Data records
==*==

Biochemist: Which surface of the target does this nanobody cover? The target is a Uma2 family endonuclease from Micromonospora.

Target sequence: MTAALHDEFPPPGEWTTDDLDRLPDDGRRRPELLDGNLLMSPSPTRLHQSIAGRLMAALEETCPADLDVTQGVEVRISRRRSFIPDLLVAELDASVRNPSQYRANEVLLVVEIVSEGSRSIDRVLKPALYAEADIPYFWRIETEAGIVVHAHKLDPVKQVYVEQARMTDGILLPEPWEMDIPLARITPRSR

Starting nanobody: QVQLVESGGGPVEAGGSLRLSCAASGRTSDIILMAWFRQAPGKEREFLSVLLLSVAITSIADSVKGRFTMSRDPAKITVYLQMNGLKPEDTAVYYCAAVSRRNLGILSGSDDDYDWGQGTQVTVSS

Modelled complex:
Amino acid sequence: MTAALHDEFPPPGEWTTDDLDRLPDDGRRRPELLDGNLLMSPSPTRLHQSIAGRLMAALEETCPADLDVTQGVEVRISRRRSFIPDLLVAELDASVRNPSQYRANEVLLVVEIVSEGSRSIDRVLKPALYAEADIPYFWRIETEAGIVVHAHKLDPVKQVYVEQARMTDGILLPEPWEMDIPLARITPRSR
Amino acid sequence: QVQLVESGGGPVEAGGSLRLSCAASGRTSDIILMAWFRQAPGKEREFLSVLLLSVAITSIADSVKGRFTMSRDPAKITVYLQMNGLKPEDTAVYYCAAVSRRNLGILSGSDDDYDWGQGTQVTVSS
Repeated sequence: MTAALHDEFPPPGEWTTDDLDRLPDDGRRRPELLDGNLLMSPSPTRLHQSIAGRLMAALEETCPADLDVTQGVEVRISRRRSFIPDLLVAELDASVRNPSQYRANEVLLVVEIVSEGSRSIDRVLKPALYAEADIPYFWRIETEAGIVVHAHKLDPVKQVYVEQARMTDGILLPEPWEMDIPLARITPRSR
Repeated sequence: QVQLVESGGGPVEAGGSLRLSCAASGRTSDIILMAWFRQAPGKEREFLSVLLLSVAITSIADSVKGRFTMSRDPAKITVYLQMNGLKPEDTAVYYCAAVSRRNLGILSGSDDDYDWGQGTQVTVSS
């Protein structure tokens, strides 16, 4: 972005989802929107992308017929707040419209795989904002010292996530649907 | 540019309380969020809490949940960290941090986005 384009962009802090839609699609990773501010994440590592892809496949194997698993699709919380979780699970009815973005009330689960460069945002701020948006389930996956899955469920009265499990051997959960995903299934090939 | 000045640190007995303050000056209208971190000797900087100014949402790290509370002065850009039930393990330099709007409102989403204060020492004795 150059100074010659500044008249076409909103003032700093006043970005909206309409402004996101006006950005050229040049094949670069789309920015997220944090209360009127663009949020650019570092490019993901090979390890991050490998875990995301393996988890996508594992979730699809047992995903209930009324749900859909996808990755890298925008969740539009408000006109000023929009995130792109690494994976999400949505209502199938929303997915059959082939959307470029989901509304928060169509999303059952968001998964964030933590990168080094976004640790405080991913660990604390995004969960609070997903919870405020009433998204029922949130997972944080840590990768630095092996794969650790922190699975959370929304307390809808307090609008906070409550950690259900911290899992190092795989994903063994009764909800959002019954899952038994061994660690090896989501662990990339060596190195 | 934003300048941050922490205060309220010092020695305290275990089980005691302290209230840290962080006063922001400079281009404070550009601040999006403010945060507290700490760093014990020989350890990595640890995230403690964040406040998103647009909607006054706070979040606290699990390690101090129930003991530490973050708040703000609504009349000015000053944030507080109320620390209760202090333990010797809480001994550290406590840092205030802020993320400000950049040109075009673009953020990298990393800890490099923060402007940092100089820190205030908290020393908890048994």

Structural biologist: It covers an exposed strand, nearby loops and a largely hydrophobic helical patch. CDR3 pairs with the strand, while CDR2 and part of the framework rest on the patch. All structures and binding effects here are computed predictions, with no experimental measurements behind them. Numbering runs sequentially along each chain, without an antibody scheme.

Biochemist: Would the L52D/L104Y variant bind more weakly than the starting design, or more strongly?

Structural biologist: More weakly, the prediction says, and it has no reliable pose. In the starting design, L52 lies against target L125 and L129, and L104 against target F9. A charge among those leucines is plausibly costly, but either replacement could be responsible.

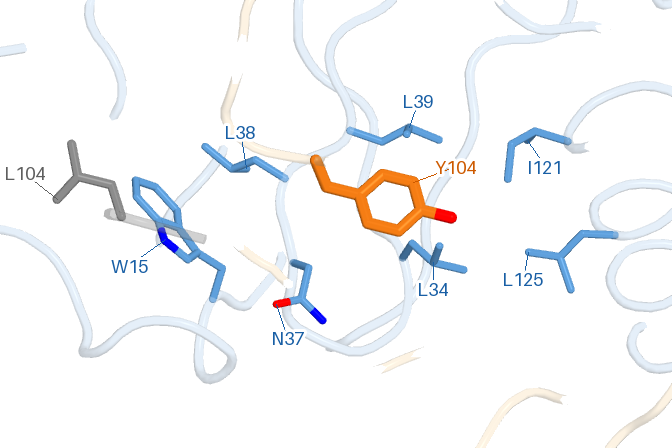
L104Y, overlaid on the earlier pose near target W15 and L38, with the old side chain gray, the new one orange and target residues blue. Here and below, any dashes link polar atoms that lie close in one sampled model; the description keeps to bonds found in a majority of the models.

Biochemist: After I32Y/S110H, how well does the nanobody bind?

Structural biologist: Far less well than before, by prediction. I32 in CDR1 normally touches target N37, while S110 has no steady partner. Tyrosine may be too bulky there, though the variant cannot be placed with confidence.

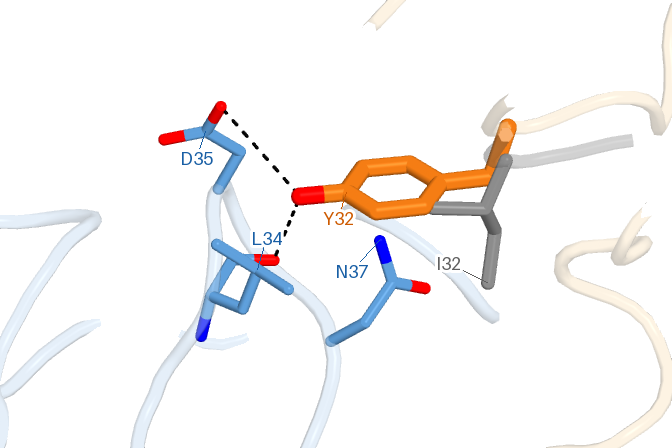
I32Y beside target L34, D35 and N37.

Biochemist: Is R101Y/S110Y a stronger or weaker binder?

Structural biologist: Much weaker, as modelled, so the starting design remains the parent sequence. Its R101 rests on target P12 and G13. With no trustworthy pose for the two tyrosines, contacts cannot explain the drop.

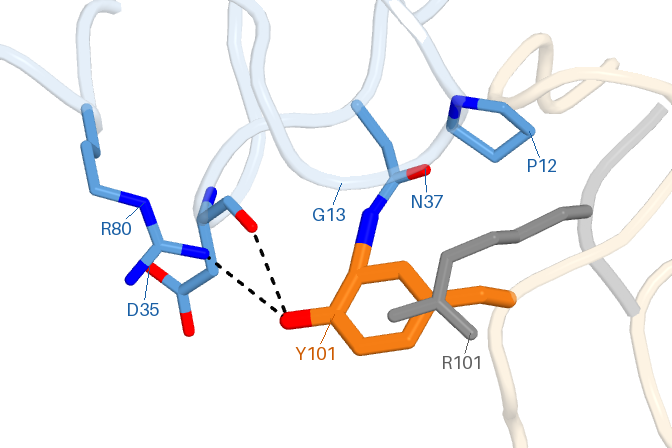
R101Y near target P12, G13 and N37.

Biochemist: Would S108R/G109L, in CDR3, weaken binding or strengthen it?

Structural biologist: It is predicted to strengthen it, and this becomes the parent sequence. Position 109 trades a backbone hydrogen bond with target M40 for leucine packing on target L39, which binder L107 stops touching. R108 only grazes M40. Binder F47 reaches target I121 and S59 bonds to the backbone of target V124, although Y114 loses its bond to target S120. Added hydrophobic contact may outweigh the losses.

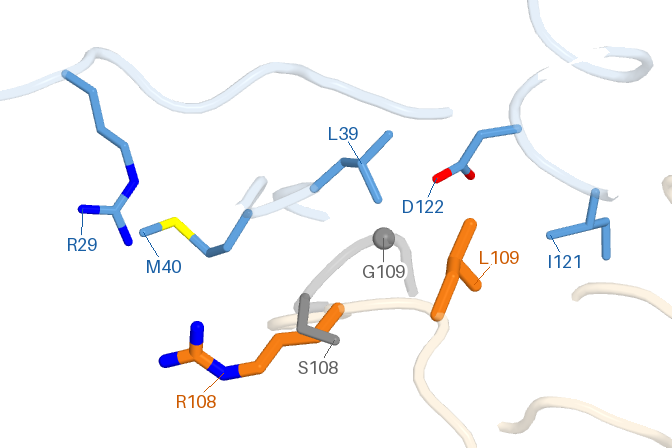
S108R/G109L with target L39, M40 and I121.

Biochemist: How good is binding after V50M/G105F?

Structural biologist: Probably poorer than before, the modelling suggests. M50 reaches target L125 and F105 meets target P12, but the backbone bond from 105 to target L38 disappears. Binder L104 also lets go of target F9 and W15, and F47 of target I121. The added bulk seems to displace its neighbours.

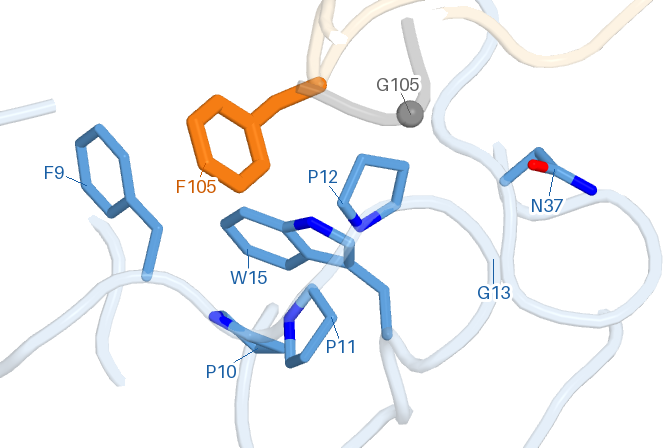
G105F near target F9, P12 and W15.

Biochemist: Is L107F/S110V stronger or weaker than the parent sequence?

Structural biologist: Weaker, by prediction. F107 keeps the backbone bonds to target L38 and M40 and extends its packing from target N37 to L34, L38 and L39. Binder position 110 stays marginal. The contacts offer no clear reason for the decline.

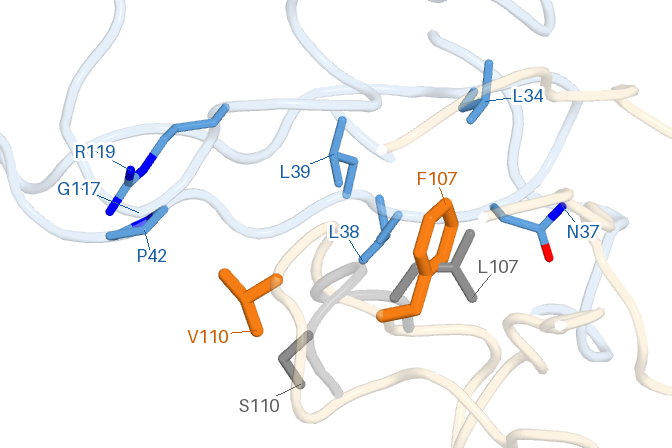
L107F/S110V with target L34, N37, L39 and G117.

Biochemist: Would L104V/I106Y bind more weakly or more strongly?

==*==

» ACTION ITEM
What is needed is every entry above, repeated exactly, with the pictures dropped.

» ANSWER SECTION
Biochemist: Which surface of the target does this nanobody cover? The target is a Uma2 family endonuclease from Micromonospora.

Target sequence: MTAALHDEFPPPGEWTTDDLDRLPDDGRRRPELLDGNLLMSPSPTRLHQSIAGRLMAALEETCPADLDVTQGVEVRISRRRSFIPDLLVAELDASVRNPSQYRANEVLLVVEIVSEGSRSIDRVLKPALYAEADIPYFWRIETEAGIVVHAHKLDPVKQVYVEQARMTDGILLPEPWEMDIPLARITPRSR

Starting nanobody: QVQLVESGGGPVEAGGSLRLSCAASGRTSDIILMAWFRQAPGKEREFLSVLLLSVAITSIADSVKGRFTMSRDPAKITVYLQMNGLKPEDTAVYYCAAVSRRNLGILSGSDDDYDWGQGTQVTVSS

Modelled complex:
Amino acid sequence: MTAALHDEFPPPGEWTTDDLDRLPDDGRRRPELLDGNLLMSPSPTRLHQSIAGRLMAALEETCPADLDVTQGVEVRISRRRSFIPDLLVAELDASVRNPSQYRANEVLLVVEIVSEGSRSIDRVLKPALYAEADIPYFWRIETEAGIVVHAHKLDPVKQVYVEQARMTDGILLPEPWEMDIPLARITPRSR
Amino acid sequence: QVQLVESGGGPVEAGGSLRLSCAASGRTSDIILMAWFRQAPGKEREFLSVLLLSVAITSIADSVKGRFTMSRDPAKITVYLQMNGLKPEDTAVYYCAAVSRRNLGILSGSDDDYDWGQGTQVTVSS
Repeated sequence: MTAALHDEFPPPGEWTTDDLDRLPDDGRRRPELLDGNLLMSPSPTRLHQSIAGRLMAALEETCPADLDVTQGVEVRISRRRSFIPDLLVAELDASVRNPSQYRANEVLLVVEIVSEGSRSIDRVLKPALYAEADIPYFWRIETEAGIVVHAHKLDPVKQVYVEQARMTDGILLPEPWEMDIPLARITPRSR
Repeated sequence: QVQLVESGGGPVEAGGSLRLSCAASGRTSDIILMAWFRQAPGKEREFLSVLLLSVAITSIADSVKGRFTMSRDPAKITVYLQMNGLKPEDTAVYYCAAVSRRNLGILSGSDDDYDWGQGTQVTVSS
């Protein structure tokens, strides 16, 4: 972005989802929107992308017929707040419209795989904002010292996530649907 | 540019309380969020809490949940960290941090986005 384009962009802090839609699609990773501010994440590592892809496949194997698993699709919380979780699970009815973005009330689960460069945002701020948006389930996956899955469920009265499990051997959960995903299934090939 | 000045640190007995303050000056209208971190000797900087100014949402790290509370002065850009039930393990330099709007409102989403204060020492004795 150059100074010659500044008249076409909103003032700093006043970005909206309409402004996101006006950005050229040049094949670069789309920015997220944090209360009127663009949020650019570092490019993901090979390890991050490998875990995301393996988890996508594992979730699809047992995903209930009324749900859909996808990755890298925008969740539009408000006109000023929009995130792109690494994976999400949505209502199938929303997915059959082939959307470029989901509304928060169509999303059952968001998964964030933590990168080094976004640790405080991913660990604390995004969960609070997903919870405020009433998204029922949130997972944080840590990768630095092996794969650790922190699975959370929304307390809808307090609008906070409550950690259900911290899992190092795989994903063994009764909800959002019954899952038994061994660690090896989501662990990339060596190195 | 934003300048941050922490205060309220010092020695305290275990089980005691302290209230840290962080006063922001400079281009404070550009601040999006403010945060507290700490760093014990020989350890990595640890995230403690964040406040998103647009909607006054706070979040606290699990390690101090129930003991530490973050708040703000609504009349000015000053944030507080109320620390209760202090333990010797809480001994550290406590840092205030802020993320400000950049040109075009673009953020990298990393800890490099923060402007940092100089820190205030908290020393908890048994």

Structural biologist: It covers an exposed strand, nearby loops and a largely hydrophobic helical patch. CDR3 pairs with the strand, while CDR2 and part of the framework rest on the patch. All structures and binding effects here are computed predictions, with no experimental measurements behind them. Numbering runs sequentially along each chain, without an antibody scheme.

Biochemist: Would the L52D/L104Y variant bind more weakly than the starting design, or more strongly?

Structural biologist: More weakly, the prediction says, and it has no reliable pose. In the starting design, L52 lies against target L125 and L129, and L104 against target F9. A charge among those leucines is plausibly costly, but either replacement could be responsible.

L104Y, overlaid on the earlier pose near target W15 and L38, with the old side chain gray, the new one orange and target residues blue. Here and below, any dashes link polar atoms that lie close in one sampled model; the description keeps to bonds found in a majority of the models.

Biochemist: After I32Y/S110H, how well does the nanobody bind?

Structural biologist: Far less well than before, by prediction. I32 in CDR1 normally touches target N37, while S110 has no steady partner. Tyrosine may be too bulky there, though the variant cannot be placed with confidence.

I32Y beside target L34, D35 and N37.

Biochemist: Is R101Y/S110Y a stronger or weaker binder?

Structural biologist: Much weaker, as modelled, so the starting design remains the parent sequence. Its R101 rests on target P12 and G13. With no trustworthy pose for the two tyrosines, contacts cannot explain the drop.

R101Y near target P12, G13 and N37.

Biochemist: Would S108R/G109L, in CDR3, weaken binding or strengthen it?

Structural biologist: It is predicted to strengthen it, and this becomes the parent sequence. Position 109 trades a backbone hydrogen bond with target M40 for leucine packing on target L39, which binder L107 stops touching. R108 only grazes M40. Binder F47 reaches target I121 and S59 bonds to the backbone of target V124, although Y114 loses its bond to target S120. Added hydrophobic contact may outweigh the losses.

S108R/G109L with target L39, M40 and I121.

Biochemist: How good is binding after V50M/G105F?

Structural biologist: Probably poorer than before, the modelling suggests. M50 reaches target L125 and F105 meets target P12, but the backbone bond from 105 to target L38 disappears. Binder L104 also lets go of target F9 and W15, and F47 of target I121. The added bulk seems to displace its neighbours.

G105F near target F9, P12 and W15.

Biochemist: Is L107F/S110V stronger or weaker than the parent sequence?

Structural biologist: Weaker, by prediction. F107 keeps the backbone bonds to target L38 and M40 and extends its packing from target N37 to L34, L38 and L39. Binder position 110 stays marginal. The contacts offer no clear reason for the decline.

L107F/S110V with target L34, N37, L39 and G117.

Biochemist: Would L104V/I106Y bind more weakly or more strongly?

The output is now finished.